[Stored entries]
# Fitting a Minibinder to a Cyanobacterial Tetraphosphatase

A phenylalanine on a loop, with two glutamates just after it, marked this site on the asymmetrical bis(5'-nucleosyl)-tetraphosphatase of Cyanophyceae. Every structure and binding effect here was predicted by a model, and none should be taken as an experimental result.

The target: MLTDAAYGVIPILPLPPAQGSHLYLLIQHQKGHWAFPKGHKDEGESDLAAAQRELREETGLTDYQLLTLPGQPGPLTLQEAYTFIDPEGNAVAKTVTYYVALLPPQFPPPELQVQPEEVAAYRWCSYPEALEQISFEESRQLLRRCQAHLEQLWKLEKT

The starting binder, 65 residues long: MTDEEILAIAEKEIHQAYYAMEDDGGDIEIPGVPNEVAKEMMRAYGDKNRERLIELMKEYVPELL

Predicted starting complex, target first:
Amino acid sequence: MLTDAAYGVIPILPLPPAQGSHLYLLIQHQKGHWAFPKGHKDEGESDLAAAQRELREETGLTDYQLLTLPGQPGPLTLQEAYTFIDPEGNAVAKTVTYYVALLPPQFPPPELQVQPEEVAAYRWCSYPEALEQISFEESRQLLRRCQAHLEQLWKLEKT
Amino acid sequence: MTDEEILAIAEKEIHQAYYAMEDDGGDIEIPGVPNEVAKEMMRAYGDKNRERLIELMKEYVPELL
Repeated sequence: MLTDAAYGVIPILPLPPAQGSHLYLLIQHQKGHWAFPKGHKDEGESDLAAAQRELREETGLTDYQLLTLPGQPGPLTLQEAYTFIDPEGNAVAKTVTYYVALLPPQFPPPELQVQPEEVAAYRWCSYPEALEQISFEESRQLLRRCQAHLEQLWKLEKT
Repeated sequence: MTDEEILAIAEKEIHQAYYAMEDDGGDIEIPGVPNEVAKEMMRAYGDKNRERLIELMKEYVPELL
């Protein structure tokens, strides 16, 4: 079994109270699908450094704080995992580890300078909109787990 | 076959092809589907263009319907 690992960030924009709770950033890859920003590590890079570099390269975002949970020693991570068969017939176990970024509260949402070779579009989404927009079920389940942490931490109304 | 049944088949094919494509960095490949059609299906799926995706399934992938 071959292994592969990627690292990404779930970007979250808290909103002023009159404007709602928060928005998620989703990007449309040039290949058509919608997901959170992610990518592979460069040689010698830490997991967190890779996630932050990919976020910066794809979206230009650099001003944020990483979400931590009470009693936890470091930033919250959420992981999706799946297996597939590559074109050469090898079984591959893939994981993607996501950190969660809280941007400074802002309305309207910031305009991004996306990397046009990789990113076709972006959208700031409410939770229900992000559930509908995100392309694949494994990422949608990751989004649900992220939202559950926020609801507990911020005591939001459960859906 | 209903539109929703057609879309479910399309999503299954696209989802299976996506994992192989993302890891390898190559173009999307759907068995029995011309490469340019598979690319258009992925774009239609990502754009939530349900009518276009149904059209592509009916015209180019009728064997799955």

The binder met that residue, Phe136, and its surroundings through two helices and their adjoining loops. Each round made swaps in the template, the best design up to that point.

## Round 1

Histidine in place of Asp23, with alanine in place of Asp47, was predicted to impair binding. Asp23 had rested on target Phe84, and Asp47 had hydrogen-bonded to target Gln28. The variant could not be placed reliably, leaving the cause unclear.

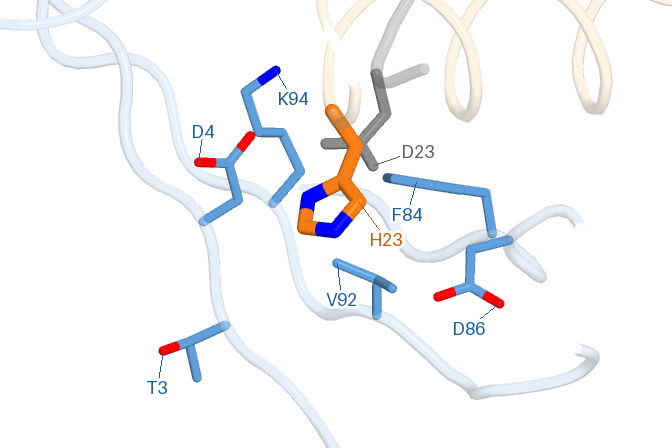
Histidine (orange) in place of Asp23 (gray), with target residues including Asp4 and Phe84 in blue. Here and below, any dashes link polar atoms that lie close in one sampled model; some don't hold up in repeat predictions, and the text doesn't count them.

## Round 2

==

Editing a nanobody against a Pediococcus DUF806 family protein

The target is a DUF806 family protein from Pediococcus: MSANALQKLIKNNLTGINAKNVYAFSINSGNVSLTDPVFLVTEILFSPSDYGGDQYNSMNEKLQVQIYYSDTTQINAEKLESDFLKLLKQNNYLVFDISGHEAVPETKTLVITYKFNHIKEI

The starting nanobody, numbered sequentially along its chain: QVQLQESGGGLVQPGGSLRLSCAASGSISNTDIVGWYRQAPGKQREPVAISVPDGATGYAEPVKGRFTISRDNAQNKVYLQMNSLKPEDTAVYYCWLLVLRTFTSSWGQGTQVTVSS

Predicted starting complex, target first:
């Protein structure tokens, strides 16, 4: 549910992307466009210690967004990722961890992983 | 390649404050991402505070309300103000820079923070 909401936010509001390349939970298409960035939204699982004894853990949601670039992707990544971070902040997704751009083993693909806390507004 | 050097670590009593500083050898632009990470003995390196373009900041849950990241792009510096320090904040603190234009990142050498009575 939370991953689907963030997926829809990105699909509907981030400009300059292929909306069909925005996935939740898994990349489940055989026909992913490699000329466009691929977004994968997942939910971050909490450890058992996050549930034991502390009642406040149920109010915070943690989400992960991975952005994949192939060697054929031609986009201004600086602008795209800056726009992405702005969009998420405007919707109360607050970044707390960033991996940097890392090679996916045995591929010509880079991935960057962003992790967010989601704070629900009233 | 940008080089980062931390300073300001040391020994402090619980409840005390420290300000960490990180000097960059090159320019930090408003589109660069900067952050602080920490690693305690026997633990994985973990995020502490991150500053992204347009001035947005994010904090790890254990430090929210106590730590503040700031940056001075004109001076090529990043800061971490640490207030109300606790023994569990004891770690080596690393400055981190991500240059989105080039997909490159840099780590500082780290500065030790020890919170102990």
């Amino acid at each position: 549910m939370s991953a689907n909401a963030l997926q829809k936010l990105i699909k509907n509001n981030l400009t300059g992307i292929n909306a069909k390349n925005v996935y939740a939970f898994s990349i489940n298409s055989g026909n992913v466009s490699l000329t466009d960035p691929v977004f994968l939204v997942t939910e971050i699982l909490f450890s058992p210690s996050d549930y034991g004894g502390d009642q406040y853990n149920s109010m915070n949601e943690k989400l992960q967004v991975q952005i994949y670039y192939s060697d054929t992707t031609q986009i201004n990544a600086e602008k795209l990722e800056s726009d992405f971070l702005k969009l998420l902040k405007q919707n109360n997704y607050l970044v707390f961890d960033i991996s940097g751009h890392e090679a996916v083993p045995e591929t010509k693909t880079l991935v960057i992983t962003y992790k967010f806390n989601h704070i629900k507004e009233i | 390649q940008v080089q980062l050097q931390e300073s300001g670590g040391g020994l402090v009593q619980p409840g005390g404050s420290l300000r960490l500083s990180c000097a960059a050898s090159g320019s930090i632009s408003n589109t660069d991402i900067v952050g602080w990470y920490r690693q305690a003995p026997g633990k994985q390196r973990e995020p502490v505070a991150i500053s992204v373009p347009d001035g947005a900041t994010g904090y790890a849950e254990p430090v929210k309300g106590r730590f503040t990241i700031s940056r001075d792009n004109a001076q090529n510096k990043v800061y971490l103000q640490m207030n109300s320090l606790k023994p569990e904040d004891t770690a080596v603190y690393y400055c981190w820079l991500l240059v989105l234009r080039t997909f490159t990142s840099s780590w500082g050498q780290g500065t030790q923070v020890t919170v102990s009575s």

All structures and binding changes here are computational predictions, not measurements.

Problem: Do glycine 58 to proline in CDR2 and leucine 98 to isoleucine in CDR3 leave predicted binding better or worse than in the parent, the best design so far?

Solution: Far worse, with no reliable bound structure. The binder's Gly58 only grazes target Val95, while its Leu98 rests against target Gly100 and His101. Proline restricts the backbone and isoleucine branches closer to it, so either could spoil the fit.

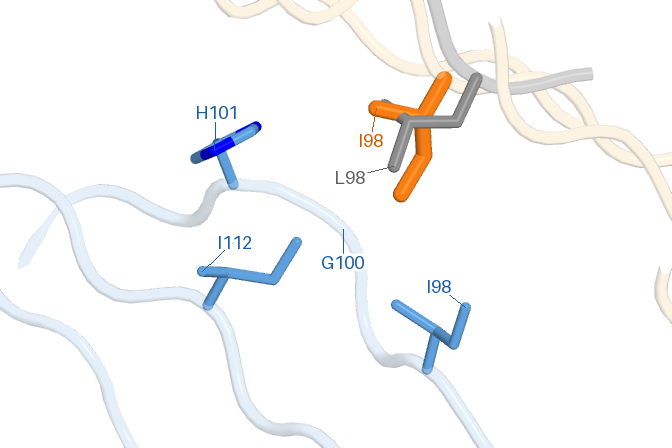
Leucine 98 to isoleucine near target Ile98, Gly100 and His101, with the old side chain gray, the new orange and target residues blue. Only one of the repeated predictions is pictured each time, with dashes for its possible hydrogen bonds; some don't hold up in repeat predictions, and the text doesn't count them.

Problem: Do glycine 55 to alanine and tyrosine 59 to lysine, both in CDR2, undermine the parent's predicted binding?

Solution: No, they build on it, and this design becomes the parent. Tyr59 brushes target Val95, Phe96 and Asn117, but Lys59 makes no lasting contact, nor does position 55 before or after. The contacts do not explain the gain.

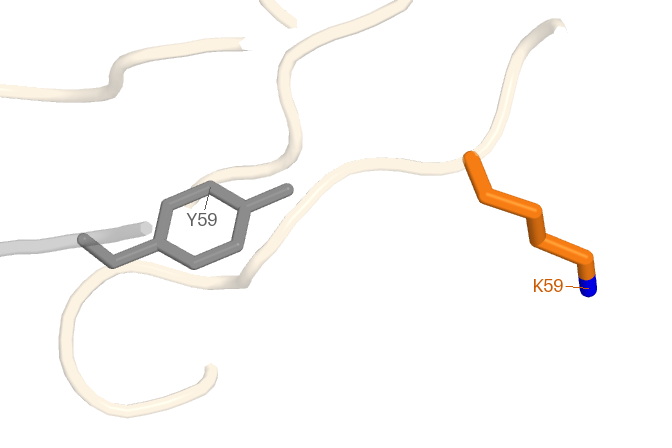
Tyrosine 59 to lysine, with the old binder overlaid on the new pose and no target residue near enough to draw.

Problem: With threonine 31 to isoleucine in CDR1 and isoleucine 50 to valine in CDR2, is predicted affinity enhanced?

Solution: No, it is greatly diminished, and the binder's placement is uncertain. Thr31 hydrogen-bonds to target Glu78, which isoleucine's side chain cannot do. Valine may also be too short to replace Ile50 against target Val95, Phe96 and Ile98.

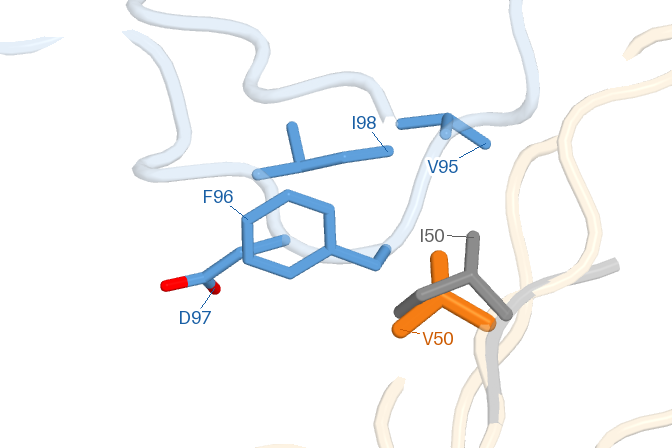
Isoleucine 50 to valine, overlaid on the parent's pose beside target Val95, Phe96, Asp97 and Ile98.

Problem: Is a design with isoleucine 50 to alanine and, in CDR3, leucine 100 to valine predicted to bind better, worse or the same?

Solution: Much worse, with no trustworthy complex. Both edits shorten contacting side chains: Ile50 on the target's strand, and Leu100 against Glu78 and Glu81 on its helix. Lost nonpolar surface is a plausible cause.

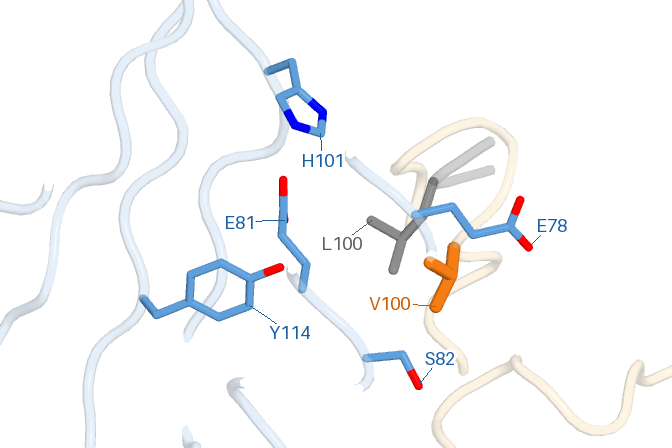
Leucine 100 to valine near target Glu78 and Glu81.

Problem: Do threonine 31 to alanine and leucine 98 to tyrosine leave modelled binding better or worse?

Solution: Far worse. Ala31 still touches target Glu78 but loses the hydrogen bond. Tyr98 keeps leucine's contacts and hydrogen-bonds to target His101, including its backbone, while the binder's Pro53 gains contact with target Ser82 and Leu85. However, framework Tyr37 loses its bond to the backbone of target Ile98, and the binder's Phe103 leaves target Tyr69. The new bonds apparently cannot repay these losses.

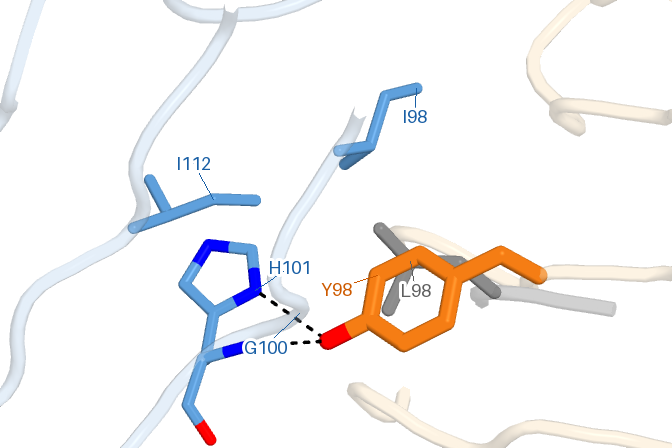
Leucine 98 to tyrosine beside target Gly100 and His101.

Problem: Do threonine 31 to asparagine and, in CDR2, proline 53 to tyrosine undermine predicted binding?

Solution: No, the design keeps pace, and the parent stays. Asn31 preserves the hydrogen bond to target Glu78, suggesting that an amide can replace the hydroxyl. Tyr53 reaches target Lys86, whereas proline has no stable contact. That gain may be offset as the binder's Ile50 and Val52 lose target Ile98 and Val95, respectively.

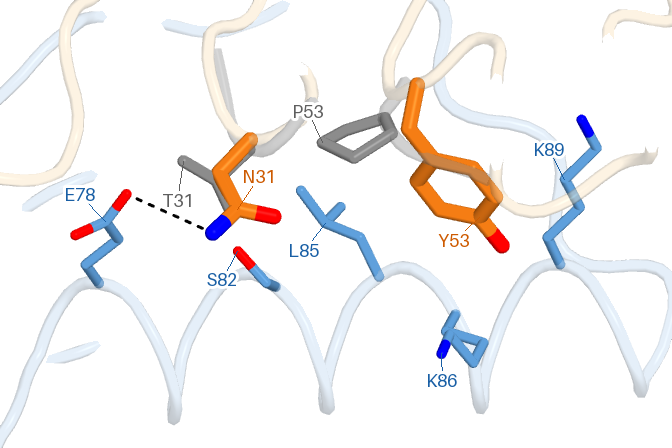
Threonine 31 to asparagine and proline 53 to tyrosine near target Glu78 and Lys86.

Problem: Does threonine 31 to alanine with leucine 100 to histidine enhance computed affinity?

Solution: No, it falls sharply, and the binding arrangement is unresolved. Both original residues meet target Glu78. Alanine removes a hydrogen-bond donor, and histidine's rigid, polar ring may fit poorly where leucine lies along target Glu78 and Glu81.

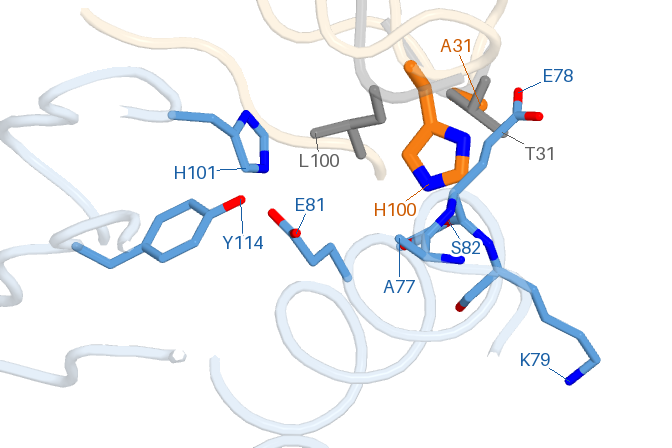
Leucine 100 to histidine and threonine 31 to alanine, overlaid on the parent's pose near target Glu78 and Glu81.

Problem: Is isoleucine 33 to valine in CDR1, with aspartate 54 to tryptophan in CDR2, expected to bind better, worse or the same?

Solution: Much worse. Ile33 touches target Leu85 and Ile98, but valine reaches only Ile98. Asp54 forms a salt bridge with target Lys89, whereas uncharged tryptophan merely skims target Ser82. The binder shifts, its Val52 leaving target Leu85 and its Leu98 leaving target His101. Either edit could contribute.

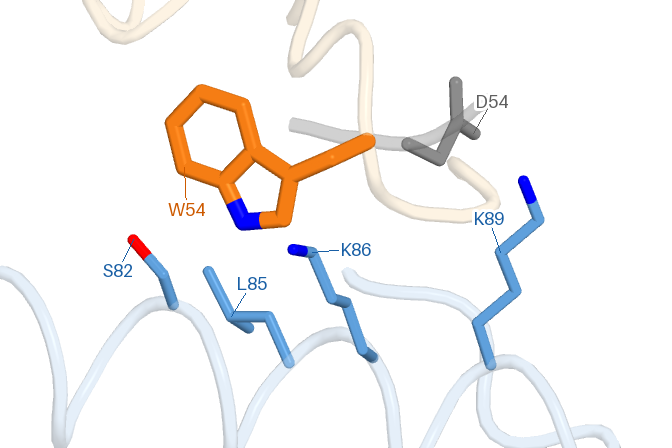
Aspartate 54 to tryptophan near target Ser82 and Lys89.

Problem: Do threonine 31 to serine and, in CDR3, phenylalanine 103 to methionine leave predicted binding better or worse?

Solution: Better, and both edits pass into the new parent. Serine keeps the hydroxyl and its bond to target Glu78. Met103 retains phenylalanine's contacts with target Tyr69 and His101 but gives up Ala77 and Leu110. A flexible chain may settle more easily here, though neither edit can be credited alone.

● **Your goal**: Output only an exact transcription of the lines above from the one with "All structures and" up to and including the one with "Problem: Do glycine 58".

● **Answer section**:
All structures and binding changes here are computational predictions, not measurements.

Problem: Do glycine 58 to proline in CDR2 and leucine 98 to isoleucine in CDR3 leave predicted binding better or worse than in the parent, the best design so far?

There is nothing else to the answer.